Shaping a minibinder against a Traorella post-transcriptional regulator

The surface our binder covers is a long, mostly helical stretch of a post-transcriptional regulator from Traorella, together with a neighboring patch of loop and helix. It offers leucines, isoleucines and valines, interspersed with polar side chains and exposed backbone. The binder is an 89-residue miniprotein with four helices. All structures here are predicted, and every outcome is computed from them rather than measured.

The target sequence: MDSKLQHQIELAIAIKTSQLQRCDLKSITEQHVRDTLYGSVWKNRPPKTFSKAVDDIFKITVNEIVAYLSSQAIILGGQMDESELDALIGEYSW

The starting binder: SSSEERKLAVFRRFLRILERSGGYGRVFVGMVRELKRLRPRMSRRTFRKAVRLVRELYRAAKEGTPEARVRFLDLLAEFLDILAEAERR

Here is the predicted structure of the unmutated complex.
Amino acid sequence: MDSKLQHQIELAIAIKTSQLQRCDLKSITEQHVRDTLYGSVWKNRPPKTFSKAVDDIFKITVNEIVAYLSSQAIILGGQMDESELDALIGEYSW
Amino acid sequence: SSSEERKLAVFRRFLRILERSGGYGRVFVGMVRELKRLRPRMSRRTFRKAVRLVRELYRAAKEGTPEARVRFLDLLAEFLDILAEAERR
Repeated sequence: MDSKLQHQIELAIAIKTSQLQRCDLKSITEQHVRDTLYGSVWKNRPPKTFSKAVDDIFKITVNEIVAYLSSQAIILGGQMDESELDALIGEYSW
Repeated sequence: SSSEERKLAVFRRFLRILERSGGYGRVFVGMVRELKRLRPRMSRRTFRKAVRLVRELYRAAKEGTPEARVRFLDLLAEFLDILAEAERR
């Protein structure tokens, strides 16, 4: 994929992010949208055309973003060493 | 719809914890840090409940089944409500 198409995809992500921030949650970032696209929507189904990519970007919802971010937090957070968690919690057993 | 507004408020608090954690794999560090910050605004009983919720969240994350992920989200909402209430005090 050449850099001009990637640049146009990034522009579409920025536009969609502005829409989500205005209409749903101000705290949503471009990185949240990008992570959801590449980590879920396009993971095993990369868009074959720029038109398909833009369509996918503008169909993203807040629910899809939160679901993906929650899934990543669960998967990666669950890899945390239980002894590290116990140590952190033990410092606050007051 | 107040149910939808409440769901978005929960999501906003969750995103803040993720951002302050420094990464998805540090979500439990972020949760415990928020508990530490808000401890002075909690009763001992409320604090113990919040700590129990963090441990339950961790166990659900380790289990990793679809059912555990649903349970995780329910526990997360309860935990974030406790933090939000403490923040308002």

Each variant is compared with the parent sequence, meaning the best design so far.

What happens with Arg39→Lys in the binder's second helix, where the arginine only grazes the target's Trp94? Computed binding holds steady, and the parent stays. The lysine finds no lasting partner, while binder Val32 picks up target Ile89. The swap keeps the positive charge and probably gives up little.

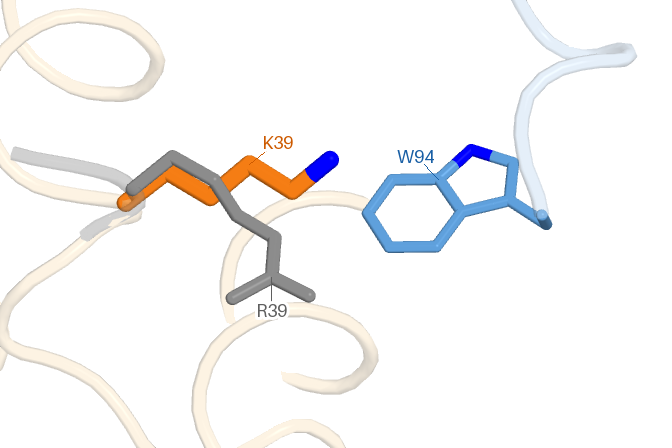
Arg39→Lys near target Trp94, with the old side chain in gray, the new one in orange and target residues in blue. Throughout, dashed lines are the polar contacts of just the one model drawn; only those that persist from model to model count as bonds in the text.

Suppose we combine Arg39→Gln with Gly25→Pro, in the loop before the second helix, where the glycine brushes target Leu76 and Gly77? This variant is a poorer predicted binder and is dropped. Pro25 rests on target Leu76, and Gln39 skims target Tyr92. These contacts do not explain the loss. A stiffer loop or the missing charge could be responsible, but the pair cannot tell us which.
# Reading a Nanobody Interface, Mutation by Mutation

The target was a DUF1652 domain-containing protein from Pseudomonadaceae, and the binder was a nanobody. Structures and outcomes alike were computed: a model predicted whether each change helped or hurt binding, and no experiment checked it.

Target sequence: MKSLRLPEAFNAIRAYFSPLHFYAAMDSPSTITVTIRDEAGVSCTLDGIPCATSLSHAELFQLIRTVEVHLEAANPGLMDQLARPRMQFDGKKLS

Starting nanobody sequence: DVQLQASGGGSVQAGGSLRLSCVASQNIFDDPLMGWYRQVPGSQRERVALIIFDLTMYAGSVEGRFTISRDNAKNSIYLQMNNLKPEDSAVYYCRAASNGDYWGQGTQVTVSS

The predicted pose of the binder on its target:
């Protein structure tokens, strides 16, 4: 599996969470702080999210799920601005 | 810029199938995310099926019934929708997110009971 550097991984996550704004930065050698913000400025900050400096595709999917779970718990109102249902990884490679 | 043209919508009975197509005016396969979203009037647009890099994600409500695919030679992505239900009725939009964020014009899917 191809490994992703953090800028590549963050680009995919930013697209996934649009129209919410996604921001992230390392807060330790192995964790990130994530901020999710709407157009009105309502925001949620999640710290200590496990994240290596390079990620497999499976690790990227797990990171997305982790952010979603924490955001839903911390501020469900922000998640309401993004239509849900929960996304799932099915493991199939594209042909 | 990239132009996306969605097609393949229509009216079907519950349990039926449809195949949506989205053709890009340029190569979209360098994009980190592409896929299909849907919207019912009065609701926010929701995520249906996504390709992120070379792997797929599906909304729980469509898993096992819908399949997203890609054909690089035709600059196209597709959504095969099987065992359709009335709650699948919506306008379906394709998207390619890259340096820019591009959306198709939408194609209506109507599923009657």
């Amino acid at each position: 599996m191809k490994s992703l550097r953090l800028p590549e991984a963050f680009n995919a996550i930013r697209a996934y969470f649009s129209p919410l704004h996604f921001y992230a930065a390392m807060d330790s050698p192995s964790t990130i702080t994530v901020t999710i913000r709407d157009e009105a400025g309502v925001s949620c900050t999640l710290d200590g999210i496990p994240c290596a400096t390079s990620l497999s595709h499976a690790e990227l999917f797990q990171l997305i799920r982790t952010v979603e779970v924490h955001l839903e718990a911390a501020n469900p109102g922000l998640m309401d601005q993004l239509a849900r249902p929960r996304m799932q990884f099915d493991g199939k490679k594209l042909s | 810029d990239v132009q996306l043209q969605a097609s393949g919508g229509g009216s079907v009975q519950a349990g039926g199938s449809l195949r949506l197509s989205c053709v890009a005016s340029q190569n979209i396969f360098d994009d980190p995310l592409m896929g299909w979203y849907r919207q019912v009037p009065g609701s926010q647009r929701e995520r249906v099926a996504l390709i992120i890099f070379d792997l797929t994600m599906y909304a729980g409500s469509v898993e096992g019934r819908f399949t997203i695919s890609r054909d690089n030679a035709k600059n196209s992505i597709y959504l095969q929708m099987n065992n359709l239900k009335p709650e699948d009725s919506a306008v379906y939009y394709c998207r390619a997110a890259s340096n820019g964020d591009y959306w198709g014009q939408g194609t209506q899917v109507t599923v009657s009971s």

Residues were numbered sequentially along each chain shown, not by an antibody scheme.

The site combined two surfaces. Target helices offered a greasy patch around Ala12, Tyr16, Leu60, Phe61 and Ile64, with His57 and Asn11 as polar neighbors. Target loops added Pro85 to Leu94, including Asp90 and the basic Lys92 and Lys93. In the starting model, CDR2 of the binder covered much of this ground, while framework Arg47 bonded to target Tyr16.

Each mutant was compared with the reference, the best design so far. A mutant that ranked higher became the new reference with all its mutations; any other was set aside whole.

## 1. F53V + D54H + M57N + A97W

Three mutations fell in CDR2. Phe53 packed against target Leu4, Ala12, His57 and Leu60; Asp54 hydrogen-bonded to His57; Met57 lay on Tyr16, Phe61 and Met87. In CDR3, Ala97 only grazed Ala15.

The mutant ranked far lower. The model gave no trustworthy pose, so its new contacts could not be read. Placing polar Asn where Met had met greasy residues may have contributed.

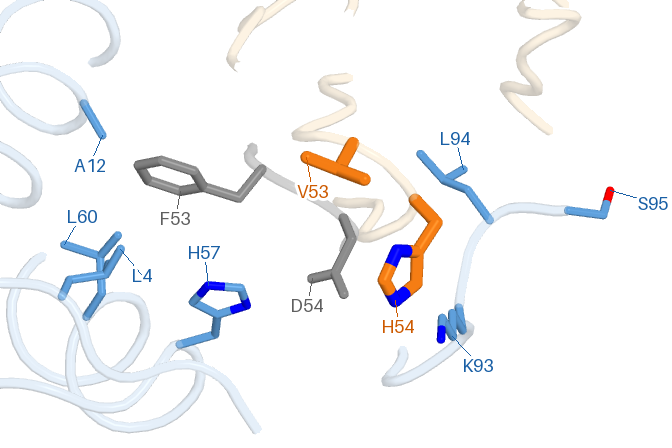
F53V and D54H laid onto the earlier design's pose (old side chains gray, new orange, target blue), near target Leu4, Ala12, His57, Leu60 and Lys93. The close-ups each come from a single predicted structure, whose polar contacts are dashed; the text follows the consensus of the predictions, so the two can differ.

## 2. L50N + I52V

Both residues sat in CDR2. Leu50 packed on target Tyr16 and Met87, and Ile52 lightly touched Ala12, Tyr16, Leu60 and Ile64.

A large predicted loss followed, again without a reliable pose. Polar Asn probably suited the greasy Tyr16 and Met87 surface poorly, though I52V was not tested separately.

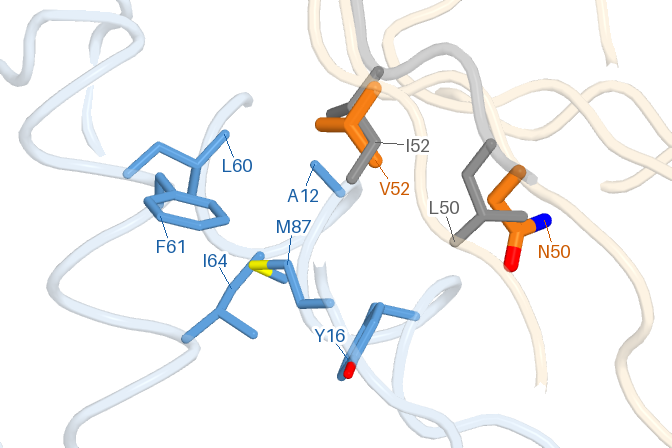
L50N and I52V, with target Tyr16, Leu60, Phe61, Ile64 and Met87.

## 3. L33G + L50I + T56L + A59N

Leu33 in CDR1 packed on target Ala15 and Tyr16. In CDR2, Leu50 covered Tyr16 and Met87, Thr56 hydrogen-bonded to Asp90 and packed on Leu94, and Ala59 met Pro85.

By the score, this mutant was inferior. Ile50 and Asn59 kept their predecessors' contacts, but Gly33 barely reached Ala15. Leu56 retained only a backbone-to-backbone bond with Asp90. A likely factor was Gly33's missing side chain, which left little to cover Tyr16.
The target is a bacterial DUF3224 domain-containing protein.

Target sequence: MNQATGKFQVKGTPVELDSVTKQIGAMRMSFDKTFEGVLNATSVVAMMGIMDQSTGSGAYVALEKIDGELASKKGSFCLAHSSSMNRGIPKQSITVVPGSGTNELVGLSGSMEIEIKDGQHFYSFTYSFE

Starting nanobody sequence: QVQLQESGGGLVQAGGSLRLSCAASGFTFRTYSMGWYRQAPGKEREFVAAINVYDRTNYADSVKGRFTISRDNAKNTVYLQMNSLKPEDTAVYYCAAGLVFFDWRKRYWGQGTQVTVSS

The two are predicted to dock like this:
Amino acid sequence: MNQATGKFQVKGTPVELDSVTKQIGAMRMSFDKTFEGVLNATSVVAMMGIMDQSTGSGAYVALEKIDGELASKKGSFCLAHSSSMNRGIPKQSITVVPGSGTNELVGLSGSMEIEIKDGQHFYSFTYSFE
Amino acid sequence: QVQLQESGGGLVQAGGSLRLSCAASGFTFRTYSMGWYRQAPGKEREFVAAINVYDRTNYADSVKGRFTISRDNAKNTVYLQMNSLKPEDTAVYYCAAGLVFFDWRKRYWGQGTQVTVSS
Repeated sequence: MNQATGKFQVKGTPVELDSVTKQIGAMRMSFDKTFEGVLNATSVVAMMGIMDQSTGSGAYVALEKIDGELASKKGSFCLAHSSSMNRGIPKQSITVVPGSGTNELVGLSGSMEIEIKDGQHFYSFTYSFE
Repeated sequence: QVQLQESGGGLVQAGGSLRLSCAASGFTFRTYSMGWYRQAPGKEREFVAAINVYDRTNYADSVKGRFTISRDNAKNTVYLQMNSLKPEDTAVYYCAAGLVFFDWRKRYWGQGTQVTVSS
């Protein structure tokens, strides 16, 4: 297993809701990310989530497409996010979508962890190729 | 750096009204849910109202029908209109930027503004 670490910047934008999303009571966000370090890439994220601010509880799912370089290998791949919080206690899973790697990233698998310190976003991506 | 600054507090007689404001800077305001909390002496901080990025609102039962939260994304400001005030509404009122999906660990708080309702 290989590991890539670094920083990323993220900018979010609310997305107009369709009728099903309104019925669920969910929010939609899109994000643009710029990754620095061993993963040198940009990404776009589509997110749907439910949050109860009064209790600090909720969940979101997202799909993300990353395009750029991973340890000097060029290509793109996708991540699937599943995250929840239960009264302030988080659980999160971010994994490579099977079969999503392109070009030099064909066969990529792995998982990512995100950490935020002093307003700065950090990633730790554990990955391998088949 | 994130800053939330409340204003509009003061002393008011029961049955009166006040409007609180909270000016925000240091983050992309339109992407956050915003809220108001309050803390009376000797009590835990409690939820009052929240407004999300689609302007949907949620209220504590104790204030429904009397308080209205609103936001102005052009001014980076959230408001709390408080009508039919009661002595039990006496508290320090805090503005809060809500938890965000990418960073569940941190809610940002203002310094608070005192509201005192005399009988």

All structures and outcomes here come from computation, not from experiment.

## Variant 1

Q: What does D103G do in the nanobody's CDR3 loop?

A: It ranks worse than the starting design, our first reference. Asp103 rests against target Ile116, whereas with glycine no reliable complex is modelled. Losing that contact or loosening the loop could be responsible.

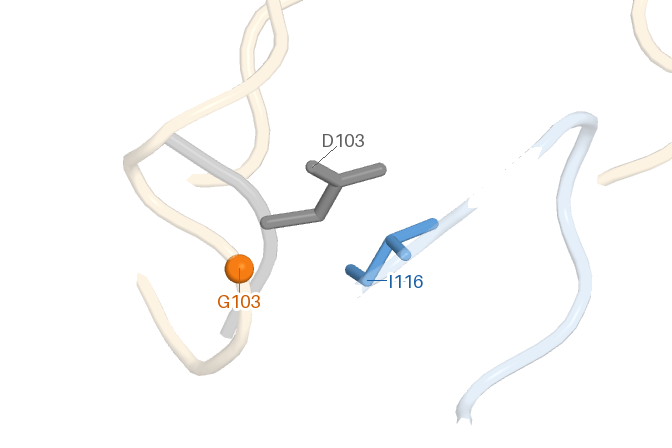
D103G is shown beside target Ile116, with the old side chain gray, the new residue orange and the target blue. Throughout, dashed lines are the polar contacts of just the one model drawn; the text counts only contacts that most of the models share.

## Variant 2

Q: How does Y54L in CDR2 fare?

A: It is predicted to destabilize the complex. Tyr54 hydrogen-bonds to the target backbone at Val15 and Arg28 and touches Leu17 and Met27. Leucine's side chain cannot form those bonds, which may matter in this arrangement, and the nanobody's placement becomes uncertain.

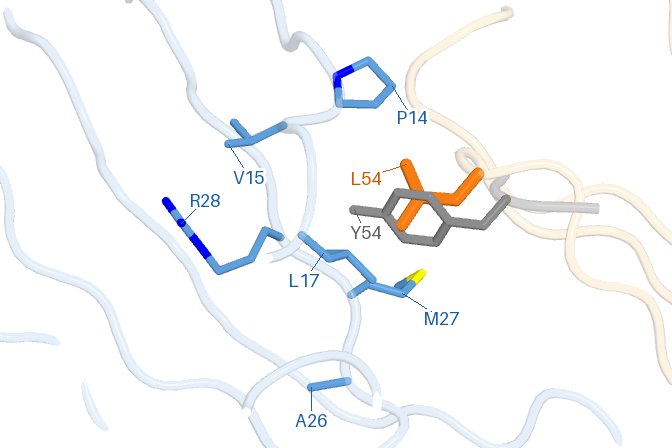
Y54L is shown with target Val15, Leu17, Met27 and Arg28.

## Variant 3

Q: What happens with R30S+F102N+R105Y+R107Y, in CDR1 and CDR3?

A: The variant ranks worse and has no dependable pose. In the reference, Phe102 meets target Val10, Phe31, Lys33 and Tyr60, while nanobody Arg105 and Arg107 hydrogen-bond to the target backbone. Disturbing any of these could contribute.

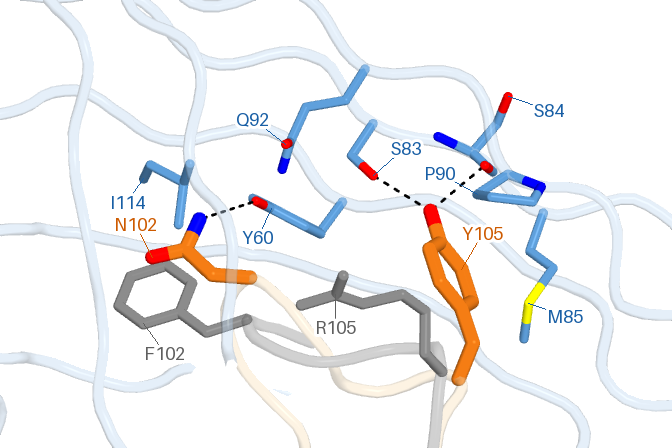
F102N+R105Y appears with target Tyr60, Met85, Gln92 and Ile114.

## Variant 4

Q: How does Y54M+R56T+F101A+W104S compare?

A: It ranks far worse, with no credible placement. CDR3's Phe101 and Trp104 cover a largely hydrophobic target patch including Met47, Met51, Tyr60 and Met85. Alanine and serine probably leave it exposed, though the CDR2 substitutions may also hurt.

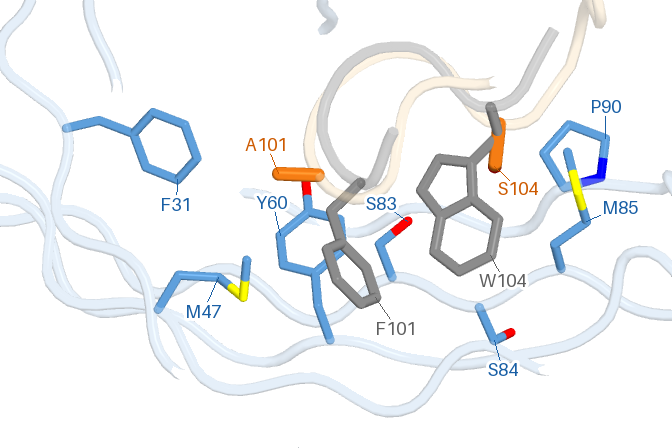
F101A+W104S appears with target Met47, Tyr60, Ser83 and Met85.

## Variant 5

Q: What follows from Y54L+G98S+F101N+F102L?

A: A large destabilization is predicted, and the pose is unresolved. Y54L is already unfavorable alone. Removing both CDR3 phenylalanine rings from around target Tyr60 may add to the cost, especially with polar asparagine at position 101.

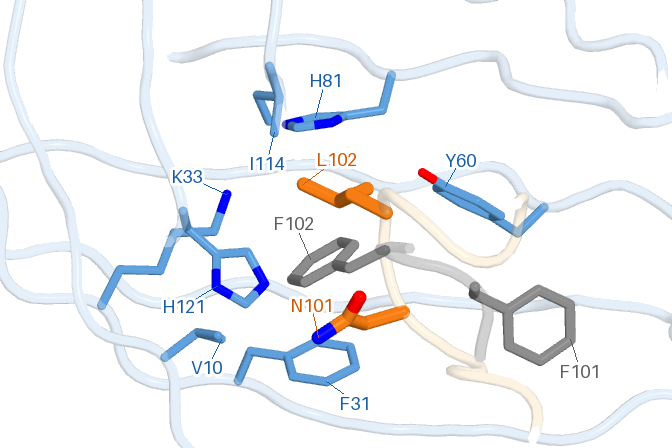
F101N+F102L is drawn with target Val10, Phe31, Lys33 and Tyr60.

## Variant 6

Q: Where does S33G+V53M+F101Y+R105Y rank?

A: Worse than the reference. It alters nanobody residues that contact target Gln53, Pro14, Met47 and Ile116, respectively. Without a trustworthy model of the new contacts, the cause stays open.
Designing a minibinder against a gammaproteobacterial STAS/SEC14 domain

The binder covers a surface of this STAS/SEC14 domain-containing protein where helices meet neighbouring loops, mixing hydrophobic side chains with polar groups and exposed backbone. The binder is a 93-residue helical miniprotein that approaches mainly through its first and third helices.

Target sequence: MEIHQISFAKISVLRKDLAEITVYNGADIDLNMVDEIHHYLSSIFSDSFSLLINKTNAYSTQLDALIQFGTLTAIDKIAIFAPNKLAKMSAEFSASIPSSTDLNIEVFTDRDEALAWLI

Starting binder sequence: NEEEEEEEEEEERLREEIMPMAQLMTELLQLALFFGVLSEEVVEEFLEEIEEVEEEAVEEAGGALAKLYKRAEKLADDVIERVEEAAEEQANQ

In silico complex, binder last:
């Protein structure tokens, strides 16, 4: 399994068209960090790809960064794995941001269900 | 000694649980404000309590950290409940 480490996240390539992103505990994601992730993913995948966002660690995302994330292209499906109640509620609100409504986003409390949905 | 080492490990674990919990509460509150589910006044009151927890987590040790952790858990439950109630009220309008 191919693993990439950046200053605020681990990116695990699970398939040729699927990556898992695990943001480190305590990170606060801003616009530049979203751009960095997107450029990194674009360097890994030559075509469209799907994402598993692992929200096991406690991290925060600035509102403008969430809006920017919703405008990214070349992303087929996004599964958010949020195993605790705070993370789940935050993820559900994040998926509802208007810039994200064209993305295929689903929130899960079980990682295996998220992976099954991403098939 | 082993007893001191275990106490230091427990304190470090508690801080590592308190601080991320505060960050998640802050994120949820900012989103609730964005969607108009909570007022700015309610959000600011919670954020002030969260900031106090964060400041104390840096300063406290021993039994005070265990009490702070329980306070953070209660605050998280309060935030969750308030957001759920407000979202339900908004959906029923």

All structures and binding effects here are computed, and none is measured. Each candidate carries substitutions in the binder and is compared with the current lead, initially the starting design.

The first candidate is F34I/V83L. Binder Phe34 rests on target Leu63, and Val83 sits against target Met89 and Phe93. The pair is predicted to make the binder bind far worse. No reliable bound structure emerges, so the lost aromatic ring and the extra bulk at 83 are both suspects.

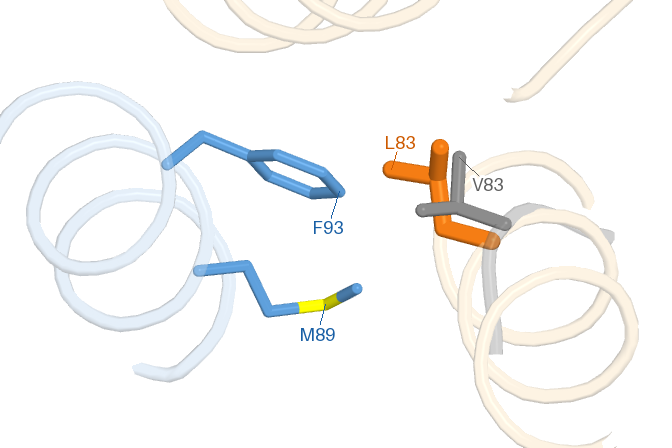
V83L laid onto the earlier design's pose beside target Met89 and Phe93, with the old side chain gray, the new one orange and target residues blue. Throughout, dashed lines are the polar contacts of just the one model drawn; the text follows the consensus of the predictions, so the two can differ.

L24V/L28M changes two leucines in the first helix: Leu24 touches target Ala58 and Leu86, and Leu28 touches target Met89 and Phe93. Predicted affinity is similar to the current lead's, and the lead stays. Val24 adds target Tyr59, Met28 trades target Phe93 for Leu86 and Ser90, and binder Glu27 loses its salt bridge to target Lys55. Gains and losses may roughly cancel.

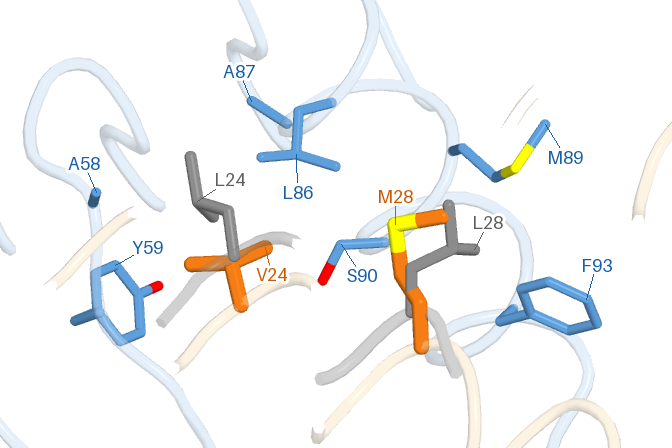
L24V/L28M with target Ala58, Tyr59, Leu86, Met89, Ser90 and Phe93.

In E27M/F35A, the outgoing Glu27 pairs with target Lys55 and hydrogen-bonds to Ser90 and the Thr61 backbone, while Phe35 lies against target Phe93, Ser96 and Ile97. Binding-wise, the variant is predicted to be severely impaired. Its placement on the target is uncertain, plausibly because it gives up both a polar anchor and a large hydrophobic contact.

* What you are asked to do:
If a line in the data above holds the string "blue", copy it.

* Result of this task:
Arg39→Lys near target Trp94, with the old side chain in gray, the new one in orange and target residues in blue. Throughout, dashed lines are the polar contacts of just the one model drawn; only those that persist from model to model count as bonds in the text.
F53V and D54H laid onto the earlier design's pose (old side chains gray, new orange, target blue), near target Leu4, Ala12, His57, Leu60 and Lys93. The close-ups each come from a single predicted structure, whose polar contacts are dashed; the text follows the consensus of the predictions, so the two can differ.
D103G is shown beside target Ile116, with the old side chain gray, the new residue orange and the target blue. Throughout, dashed lines are the polar contacts of just the one model drawn; the text counts only contacts that most of the models share.
V83L laid onto the earlier design's pose beside target Met89 and Phe93, with the old side chain gray, the new one orange and target residues blue. Throughout, dashed lines are the polar contacts of just the one model drawn; the text follows the consensus of the predictions, so the two can differ.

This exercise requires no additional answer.